Dr. Robert Hare created a diagnostic test for psychopathy. It’s a checklist of personality traits that may show someone is a psychopath. I will say now, it does not distinguish between high functioning and low functioning psychopaths and at times, nearly all of us have a few traits from the list. For most they change based on our moods. But it is just a diagnostic test, there are more criteria that needs to be met, beyond the test. And again, high functioning psychopaths are usually quite successful, while low functioning psychopaths don’t.
- Glib and superficial charm.
- Grandiose sense of self.
- Need for stimulation.
- Pathological lying.
- Cunning and manipulative.
- Lack of remorse or guilt.
- shallow affect (superficial emotional responsiveness).
- Callousness and lack of empathy.
- Parasitic lifestyle (even successful psychopaths can live parasitic lives).

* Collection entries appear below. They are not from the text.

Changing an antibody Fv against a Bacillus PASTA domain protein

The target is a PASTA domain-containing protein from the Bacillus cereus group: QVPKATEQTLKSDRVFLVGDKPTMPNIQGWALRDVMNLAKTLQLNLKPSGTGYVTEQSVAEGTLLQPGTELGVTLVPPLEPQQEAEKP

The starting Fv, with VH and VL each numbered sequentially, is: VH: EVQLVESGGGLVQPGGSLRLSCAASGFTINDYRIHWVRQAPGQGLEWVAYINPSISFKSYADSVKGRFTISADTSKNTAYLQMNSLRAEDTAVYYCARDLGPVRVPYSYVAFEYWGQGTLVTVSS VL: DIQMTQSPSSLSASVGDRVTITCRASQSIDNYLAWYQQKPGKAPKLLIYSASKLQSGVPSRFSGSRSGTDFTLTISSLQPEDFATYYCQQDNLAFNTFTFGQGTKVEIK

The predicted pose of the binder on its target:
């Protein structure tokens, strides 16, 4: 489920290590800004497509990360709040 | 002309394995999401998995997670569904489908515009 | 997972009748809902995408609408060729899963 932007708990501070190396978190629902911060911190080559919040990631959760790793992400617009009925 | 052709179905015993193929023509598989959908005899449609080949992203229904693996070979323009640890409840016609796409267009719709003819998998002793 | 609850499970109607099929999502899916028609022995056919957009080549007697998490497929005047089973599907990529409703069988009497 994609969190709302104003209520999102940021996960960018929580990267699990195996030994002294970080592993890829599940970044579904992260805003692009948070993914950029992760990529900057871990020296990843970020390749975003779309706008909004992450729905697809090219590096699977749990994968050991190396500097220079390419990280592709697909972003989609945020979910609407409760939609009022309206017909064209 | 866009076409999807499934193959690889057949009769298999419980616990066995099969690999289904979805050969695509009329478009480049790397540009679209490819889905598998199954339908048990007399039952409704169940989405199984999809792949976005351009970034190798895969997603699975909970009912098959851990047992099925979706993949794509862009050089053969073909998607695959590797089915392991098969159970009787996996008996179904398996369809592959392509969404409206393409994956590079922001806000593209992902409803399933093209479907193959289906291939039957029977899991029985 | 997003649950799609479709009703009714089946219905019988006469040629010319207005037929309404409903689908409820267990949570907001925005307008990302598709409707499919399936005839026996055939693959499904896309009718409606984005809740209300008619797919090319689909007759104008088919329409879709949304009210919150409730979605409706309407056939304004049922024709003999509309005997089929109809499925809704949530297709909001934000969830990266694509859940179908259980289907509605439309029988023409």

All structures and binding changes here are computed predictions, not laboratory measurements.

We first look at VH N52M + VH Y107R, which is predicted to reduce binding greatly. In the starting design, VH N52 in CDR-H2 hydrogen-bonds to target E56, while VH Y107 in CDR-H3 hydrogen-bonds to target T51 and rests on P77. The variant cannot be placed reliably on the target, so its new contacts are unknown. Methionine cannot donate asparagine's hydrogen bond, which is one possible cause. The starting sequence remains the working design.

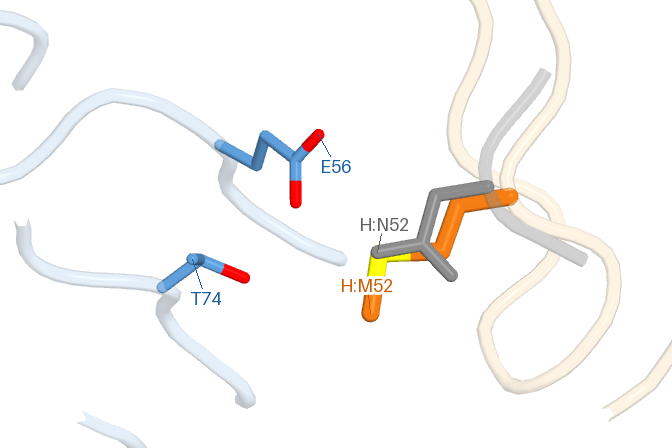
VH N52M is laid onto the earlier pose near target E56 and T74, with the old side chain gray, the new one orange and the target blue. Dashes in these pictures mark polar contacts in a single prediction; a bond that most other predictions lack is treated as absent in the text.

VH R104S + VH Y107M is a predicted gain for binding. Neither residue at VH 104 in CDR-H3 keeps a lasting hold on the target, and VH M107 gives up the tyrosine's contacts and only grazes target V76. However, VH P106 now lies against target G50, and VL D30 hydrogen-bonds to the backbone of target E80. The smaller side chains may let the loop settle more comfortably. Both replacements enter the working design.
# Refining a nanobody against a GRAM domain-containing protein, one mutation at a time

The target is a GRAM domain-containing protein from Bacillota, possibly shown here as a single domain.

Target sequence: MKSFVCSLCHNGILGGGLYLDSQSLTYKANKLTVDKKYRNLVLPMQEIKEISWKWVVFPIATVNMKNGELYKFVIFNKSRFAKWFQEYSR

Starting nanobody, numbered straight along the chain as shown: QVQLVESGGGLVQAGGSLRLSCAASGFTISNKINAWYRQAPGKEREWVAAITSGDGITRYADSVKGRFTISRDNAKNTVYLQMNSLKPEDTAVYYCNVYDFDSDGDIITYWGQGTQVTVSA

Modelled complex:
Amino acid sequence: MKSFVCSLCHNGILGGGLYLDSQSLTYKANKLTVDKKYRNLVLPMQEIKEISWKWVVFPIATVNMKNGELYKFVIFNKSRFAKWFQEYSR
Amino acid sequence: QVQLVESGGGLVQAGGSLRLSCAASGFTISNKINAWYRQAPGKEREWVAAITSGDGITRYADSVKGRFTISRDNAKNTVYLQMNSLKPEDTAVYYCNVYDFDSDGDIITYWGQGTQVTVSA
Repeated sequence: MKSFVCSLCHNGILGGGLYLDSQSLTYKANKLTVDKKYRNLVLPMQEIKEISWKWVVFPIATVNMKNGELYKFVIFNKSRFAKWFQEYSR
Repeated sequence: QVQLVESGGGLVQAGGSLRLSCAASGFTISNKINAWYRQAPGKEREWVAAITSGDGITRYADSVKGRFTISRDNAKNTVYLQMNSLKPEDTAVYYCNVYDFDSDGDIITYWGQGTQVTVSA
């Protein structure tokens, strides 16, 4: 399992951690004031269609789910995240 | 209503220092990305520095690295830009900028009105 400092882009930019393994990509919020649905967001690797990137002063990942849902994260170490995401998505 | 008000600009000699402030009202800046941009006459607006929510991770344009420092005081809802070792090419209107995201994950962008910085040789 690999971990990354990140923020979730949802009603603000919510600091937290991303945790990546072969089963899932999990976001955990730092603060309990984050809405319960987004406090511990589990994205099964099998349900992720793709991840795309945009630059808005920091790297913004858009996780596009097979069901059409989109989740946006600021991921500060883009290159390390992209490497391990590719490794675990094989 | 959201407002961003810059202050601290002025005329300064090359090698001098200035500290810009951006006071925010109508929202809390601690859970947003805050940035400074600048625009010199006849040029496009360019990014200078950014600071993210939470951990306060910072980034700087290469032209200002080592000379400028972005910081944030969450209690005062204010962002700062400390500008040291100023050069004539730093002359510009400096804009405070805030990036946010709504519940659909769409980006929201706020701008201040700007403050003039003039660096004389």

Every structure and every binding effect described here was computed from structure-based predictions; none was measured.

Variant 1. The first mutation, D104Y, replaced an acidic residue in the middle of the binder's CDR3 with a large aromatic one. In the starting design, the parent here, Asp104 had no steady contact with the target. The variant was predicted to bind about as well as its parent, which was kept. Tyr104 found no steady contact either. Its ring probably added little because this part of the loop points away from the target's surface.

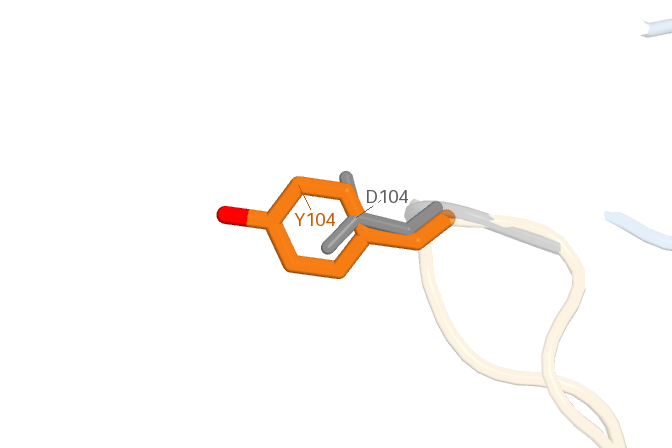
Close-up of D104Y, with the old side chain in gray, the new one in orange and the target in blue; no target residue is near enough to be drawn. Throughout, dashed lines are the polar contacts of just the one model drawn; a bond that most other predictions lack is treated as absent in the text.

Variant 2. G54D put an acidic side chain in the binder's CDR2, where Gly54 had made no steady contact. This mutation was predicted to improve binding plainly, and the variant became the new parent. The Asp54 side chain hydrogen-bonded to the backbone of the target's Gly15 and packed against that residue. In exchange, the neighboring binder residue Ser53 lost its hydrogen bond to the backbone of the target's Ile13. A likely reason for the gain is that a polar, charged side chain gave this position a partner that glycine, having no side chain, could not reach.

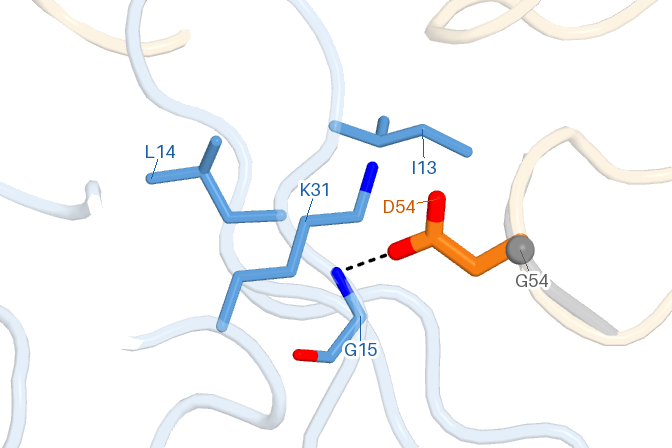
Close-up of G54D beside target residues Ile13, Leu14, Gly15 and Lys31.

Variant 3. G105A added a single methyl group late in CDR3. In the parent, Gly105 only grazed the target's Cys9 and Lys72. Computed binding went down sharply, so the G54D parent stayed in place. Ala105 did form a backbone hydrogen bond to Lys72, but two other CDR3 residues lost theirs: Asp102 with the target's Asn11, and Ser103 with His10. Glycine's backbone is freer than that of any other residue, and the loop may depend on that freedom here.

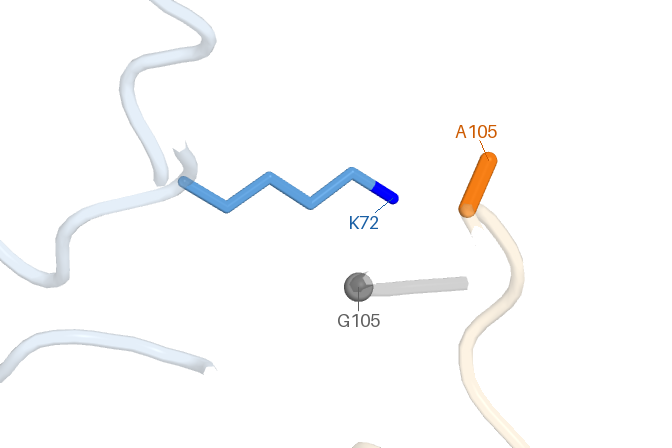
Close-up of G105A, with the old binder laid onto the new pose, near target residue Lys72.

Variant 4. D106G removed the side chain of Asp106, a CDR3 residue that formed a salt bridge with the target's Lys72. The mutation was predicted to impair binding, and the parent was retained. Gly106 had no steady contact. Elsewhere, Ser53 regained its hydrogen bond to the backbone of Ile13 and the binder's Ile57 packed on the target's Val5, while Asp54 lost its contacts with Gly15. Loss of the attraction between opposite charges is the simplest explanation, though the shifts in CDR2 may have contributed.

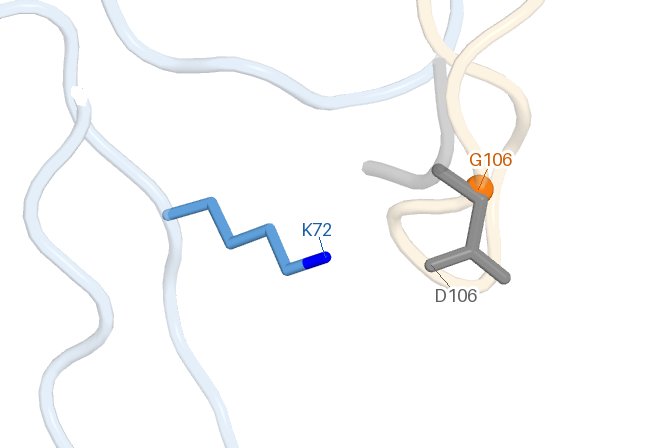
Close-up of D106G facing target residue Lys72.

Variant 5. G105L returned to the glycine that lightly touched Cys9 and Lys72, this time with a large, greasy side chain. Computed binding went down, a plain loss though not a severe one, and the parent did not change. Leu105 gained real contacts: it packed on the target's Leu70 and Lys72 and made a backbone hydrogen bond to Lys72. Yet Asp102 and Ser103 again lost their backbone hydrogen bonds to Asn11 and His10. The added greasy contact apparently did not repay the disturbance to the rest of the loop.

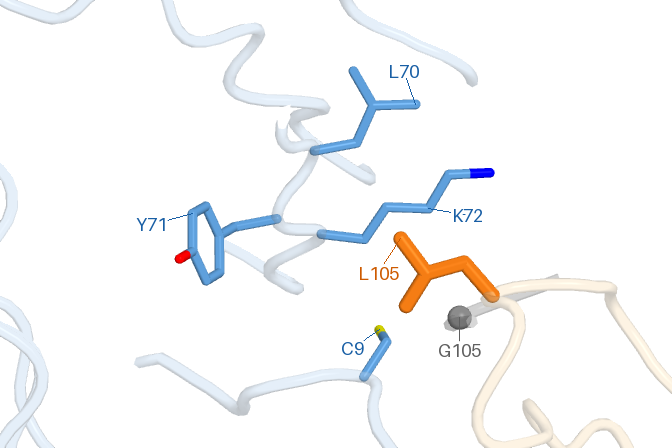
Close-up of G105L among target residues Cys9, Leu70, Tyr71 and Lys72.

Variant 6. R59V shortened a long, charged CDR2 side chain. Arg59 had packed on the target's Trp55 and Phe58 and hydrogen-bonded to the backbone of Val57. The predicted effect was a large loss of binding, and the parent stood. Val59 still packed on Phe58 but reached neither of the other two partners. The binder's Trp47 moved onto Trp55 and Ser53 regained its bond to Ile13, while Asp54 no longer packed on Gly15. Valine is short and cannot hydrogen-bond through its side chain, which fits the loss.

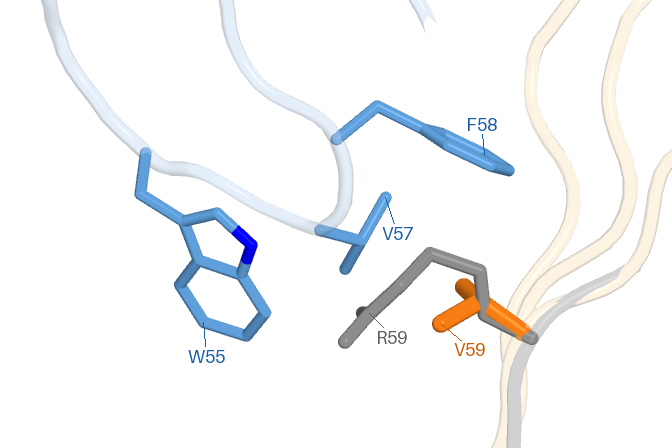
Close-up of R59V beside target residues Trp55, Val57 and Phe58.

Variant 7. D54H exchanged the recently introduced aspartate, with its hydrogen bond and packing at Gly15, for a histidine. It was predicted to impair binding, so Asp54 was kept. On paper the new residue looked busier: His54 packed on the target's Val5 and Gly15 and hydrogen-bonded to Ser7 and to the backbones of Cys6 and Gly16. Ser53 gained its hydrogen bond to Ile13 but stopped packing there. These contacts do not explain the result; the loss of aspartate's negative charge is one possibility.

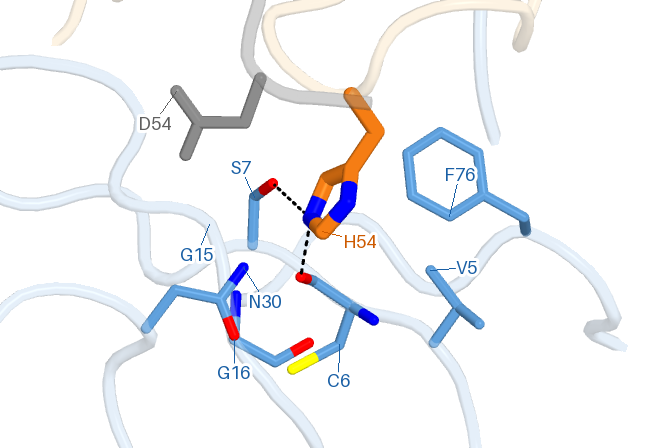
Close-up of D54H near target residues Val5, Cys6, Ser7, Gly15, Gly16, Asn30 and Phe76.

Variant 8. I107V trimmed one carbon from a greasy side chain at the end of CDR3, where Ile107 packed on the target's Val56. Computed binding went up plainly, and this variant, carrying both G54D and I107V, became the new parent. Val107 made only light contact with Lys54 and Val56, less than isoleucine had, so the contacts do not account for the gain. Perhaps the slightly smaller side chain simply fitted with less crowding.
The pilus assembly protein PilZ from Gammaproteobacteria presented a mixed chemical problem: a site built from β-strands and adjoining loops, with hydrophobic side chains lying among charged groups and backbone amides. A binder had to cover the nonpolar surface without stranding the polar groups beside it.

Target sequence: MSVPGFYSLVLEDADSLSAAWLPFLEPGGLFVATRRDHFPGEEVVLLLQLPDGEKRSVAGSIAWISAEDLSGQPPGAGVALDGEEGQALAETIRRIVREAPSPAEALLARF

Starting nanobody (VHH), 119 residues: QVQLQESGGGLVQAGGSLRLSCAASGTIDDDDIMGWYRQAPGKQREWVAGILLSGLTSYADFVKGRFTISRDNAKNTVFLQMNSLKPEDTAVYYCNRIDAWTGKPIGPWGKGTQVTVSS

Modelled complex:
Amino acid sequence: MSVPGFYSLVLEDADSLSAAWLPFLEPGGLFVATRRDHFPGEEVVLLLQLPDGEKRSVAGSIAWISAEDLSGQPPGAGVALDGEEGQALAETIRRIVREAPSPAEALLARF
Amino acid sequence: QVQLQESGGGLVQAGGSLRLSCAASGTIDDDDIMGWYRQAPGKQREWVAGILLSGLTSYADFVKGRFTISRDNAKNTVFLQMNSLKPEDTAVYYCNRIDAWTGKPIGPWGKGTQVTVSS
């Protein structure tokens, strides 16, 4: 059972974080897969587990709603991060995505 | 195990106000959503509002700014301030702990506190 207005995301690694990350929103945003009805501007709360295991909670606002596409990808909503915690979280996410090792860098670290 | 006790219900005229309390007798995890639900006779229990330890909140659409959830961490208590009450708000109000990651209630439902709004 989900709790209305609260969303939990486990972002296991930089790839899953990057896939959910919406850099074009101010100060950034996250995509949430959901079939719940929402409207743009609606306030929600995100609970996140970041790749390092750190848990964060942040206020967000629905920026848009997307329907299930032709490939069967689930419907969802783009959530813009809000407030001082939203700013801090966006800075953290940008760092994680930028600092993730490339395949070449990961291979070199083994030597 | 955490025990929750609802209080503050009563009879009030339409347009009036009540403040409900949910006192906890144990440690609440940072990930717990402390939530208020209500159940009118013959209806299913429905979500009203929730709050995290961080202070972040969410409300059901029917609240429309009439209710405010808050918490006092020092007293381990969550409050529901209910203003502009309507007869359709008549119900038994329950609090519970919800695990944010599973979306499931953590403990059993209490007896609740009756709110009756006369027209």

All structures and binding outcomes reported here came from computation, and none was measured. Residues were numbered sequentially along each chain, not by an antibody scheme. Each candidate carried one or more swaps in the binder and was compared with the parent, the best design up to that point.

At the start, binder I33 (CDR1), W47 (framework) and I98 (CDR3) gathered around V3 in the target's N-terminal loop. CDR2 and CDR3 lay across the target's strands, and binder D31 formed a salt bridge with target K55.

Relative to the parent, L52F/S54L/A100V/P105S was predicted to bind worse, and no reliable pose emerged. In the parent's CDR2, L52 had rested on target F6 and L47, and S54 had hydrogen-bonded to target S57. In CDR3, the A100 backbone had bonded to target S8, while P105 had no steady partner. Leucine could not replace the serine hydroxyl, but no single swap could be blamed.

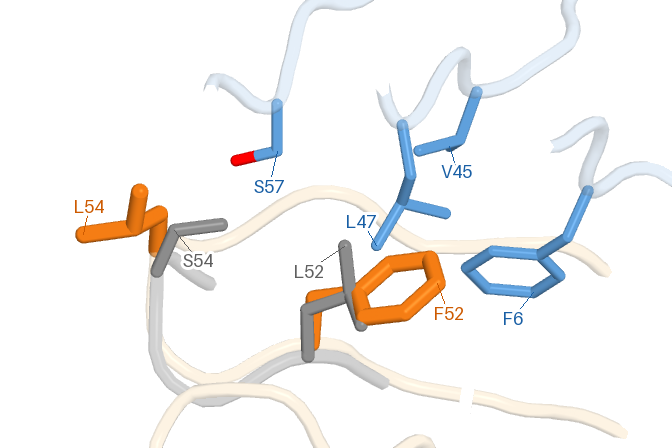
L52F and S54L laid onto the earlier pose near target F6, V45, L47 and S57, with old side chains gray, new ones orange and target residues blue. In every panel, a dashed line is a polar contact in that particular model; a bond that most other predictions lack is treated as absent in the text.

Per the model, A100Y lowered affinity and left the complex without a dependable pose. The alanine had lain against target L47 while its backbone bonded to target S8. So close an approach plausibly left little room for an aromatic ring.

- Poor behavioral controls.
- Sexual promiscuity.
- Childhood behavioral problems.
- Low impulse control.
- Fails to accept responsibility for own actions.
- Many short term marital relationships.
- Juvenile delinquency.
- Incapacity to love.
- Shows criminal versatility and entrepreneurship.
There’s the list. There are some things usually associated with psychopathy that didn’t make the list, but are kind of ‘add-ons’ to it. Psychopaths are almost universally authoritative. Their word is law and breaking that law will have serious consequences. They are also known to be secretive, think Patrick Jane from the Mentalist. They often have trouble hiding their contempt for people they disagree with (which can manifest as belittling those people or bullying them into changing their opinion). Usually, they manifest some sort of paranoia in which they feel someone else is out to get them (or a group of people). Since, they are compulsive liars and often start rumors, they think everyone else does as well and will accuse people of starting rumors and spreading lies about them. Finally, they have trouble making connections with other people, which may make them seem antisocial (which they are) and lead to extramarital affairs, poor relationships with their children, even though they may want their children around them, and change ‘close’ friends often.
Nearly all of us can think of a person or two we know that fits this list, and probably the add-ons to the list as well. Roughly 1 person out of every 100 in the US is a psychopath. Oddly, 4 out of 100 CEOs, CFOs, and upper echelon of large companies in the US are psychopaths. Scientists think this is because the culture of corporate America rewards several of these antisocial behaviors.